9 comments on “Windows and Scenery Tools

  1. But what about Tessellation support for POLs so we can use the Occulus Rift in 128 bit mode and do non-linear fog to the expanded DSF rendering load with the DX11 wrapper and Ambient Occlusion in 16xMSAA with multithread rendering for Intel GMA Graphics?

    Oh no….. My soul.

  2. A dreams comes true! Last three strings like a glass of water in the desert.Thanks Ben.

  3. I’m just starting with WED as I want to improve the scenery for my local airport. In your post from January you mentioned “there are several big ones” (features) to come. One problem I currently have with the editor is that I cannot rotate polygons (the “rotate” option only rotates the polygon’s texture by 90°) in WED 1.3. Why would I want to? AFAIK there’s no other way to paint gate numbers etc. on the ground but to use polygons textured with the characters from, for example, OpenSceneryX. I can’t draw rectangles directly but it’s not a big problem to create one by aligning 4 vertices of a polygon “by eye”. I thought I could just duplicate & align, scale and rotate them – however rotation is currently not possible unless I manually move vertices around which doesn’t look well when done “by eye”. 🙁

    Not sure if I’m just missing something here but it would be great if it was possible to rotate polygons (or rectangles) freely. As you explained in your previous posts normally this would be a lossy operation due to an accumulation of rounding errors – unless you keep the original geometry and then apply the rotation angle just before rendering which I’m quite sure is the reason it isn’t already possible. There already is a “heading” field when creating polygons but I couldn’t figure out what it does yet. Also, that field doesn’t seem to be available once the polygon has been closed. Unless this is just a “newbie problem” I really hope that’s one of the big new features to come in 1.4 (if there was a list of changes, I missed it somehow).

    1. @ EnQ,

      This is not a support area, so you may want to go actually read the manual and even read/watch some tutorials. Rotating polys works just fine.

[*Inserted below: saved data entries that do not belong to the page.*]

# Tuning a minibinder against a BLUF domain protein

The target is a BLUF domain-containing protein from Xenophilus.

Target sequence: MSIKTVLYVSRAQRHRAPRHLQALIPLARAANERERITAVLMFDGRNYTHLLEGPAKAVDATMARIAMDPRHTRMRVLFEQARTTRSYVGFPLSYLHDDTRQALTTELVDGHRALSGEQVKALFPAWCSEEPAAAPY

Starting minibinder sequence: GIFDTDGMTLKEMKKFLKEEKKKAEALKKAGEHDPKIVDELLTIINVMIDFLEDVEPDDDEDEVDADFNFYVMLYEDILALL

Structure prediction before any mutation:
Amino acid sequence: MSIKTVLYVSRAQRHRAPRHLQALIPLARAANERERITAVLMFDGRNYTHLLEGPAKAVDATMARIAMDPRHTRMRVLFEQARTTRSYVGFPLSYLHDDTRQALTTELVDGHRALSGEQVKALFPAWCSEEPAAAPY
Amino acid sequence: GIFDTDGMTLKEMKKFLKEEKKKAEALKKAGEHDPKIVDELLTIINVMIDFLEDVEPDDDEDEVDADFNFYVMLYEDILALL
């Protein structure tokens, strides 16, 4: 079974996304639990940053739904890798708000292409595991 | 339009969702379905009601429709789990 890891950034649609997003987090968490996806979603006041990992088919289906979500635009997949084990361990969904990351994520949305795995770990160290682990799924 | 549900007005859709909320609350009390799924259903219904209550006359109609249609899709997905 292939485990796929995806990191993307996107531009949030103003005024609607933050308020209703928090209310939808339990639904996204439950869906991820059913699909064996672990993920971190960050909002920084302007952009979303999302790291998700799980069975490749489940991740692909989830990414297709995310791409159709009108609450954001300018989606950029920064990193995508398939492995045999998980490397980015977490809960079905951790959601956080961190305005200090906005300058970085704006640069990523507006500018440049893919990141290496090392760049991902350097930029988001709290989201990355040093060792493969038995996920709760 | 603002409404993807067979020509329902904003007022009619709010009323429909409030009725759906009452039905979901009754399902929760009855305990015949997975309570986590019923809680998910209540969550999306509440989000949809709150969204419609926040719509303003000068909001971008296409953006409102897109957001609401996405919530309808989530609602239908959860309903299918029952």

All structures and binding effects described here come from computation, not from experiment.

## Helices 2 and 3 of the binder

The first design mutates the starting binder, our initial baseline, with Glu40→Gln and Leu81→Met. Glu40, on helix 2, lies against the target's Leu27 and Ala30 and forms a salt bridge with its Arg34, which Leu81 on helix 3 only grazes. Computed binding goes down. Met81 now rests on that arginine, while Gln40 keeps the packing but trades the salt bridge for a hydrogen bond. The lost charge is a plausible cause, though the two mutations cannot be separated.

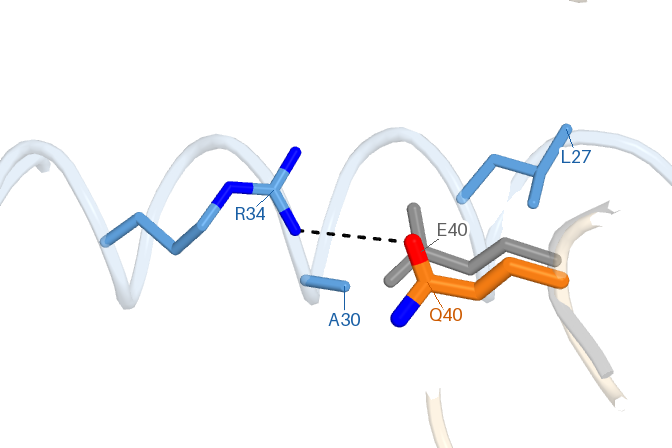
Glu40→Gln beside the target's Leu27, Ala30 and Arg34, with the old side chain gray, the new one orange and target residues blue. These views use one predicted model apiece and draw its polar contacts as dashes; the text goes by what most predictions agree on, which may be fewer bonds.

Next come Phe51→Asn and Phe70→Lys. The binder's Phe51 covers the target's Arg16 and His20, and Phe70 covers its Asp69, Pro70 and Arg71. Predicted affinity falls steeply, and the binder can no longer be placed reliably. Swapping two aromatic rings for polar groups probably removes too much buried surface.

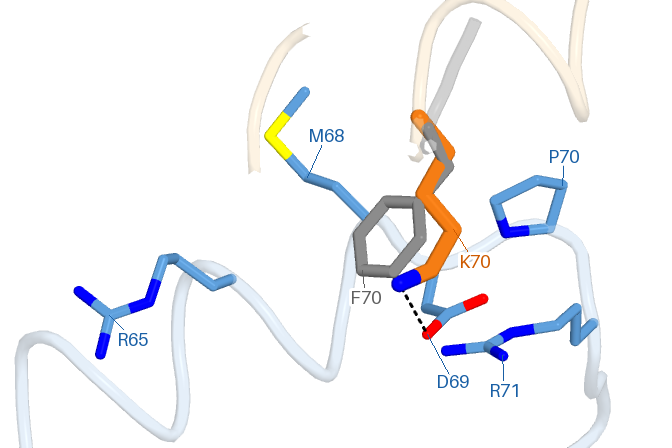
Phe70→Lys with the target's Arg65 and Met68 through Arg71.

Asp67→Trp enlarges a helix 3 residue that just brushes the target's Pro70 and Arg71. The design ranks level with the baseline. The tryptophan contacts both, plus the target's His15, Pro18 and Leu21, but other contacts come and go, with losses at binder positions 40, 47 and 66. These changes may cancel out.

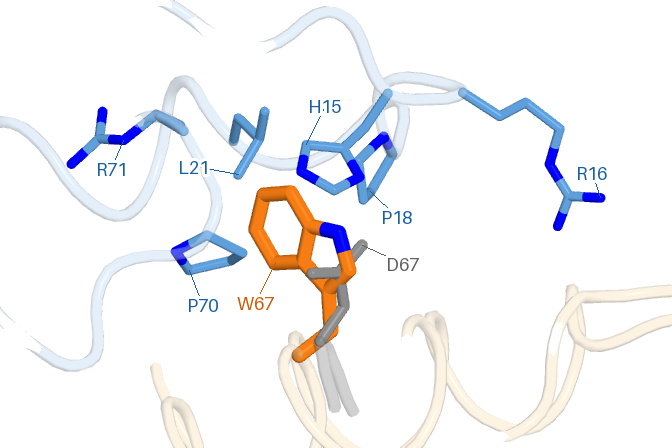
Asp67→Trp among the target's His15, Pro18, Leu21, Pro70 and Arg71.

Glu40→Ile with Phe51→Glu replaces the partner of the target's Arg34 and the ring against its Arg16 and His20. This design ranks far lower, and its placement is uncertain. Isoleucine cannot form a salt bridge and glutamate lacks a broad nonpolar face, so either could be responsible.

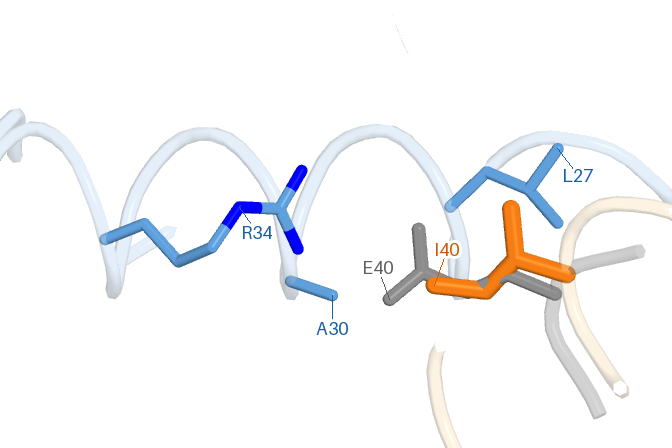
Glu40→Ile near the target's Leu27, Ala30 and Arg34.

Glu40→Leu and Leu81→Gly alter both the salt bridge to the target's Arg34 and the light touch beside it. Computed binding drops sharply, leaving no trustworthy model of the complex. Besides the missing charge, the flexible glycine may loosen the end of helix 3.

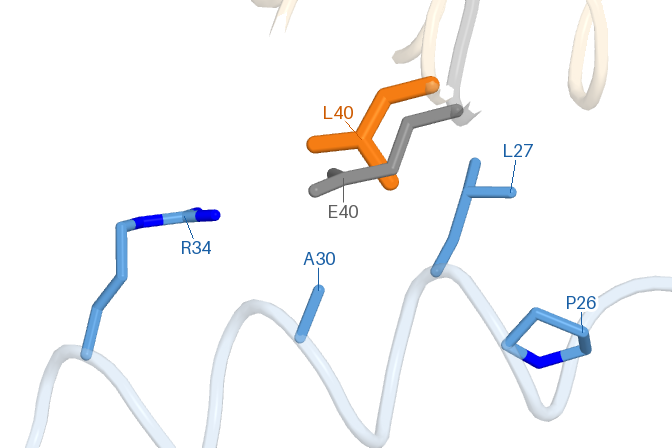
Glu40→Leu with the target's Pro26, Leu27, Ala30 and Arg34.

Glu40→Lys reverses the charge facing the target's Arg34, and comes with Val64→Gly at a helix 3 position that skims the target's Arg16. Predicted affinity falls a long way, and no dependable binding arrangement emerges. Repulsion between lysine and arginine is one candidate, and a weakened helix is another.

      Here is the excerpt from the manual.
      —————————–
      Transforming and Rotating Shapes

      After having created a shape, you can manipulate it: you can stretch it, scale it, or rotate it. To do so, use the marquee tool and select the entity. When you do so, a bounding box appears around the entity. By clicking and dragging one of the box’s nodes, you can stretch the shape. By holding down the Alt key, you can cause the bounding box’s nodes to become rotation nodes; by clicking and dragging a node, you can rotate the shape.

  4. Sounds like a good solid plan. I run XP on windows 8.1 and OS X and could include Linux if really need be (I’d have to reinstall in a VM), so I am happy to run betas on either platform.

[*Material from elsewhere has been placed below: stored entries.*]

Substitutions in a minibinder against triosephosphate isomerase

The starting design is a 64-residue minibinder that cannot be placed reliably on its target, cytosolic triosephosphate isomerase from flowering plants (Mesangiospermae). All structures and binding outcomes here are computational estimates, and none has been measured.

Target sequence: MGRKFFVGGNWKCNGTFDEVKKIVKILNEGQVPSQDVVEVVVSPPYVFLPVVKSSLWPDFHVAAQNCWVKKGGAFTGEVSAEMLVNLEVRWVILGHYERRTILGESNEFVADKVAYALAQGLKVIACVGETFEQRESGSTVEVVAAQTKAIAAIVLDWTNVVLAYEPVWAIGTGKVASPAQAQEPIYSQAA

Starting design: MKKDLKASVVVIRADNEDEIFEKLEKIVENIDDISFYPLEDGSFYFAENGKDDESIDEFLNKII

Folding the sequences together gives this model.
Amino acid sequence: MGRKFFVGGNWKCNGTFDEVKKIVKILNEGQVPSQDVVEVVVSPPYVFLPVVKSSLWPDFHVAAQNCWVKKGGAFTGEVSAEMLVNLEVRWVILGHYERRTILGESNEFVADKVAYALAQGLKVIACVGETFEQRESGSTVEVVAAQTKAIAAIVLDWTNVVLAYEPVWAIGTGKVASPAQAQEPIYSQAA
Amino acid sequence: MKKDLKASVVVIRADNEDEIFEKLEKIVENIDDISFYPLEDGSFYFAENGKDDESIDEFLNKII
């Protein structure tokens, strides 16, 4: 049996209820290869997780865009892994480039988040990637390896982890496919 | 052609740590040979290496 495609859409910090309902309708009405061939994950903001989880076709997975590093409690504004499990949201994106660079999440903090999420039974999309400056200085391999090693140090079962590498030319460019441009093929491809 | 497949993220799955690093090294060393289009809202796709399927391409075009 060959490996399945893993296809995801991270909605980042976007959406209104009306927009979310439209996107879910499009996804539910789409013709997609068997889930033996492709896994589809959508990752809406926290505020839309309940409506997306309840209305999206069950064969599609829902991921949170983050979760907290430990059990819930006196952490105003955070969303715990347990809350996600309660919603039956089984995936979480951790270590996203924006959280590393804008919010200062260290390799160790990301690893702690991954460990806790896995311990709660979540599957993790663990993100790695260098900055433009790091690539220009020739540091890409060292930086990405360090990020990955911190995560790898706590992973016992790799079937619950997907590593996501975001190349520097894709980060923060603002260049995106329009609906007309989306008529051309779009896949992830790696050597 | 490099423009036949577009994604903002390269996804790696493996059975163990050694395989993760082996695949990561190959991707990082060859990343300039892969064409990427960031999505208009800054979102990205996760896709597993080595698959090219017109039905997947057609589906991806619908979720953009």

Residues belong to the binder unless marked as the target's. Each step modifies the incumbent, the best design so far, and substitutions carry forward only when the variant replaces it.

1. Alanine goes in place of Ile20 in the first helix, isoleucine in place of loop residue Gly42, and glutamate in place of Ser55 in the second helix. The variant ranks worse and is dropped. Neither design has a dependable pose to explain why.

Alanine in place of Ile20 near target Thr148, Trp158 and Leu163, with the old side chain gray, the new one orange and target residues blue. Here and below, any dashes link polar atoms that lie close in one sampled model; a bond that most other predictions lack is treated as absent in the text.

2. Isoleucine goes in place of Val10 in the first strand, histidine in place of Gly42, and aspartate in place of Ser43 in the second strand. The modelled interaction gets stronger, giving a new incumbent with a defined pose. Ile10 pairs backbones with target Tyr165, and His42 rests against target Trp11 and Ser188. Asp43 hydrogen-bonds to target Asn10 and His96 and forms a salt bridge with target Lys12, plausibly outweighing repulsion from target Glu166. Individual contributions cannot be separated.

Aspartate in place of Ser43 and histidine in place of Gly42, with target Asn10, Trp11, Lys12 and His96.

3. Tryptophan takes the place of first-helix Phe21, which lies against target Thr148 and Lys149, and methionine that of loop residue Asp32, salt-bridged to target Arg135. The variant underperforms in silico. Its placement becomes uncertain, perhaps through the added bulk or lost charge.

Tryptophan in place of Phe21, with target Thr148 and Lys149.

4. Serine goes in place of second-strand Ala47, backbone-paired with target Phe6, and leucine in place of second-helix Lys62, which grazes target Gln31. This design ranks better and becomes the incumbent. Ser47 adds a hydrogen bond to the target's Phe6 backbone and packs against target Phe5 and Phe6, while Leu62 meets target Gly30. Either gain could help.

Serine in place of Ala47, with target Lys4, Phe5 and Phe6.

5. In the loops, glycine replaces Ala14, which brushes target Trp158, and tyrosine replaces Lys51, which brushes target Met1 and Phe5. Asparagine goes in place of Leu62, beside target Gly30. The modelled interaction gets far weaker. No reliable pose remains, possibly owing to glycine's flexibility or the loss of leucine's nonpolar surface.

  5. I has been back to WED1.2r3 from WED1.3r1. New WED 1.3r1 unlearned to do a draped polygon unlike WED1.2r3. So, in this point I have one question, will can make the draped polygons by WED1.4?

      1. I mean that WED 1.3 have no item called ‘Make draped polygons’ in Edit menu unlike WED 1.2. I think it’s not a bug, because the latest WED Manual does not have this item too.

        1. Right – “Make draped polygons” was replaced with “Import Orthophoto”.

          Basically in the old system there was a one-off command to turn overlay images to polygons – this was a big hack to let Sergio make the LOWI demo area in v9.0.

          In WED 1.3 and later, orthophotos are supported natively:
          – The draped orthophoto primitive in WED can (optionally) reference a SOURCE image as its resource.
          – When it does, WED will write a .pol file and convert the image to DDS format as part of the export.

          This lets you bring in orthophotos without having to hand-create and hand-edit .pol files.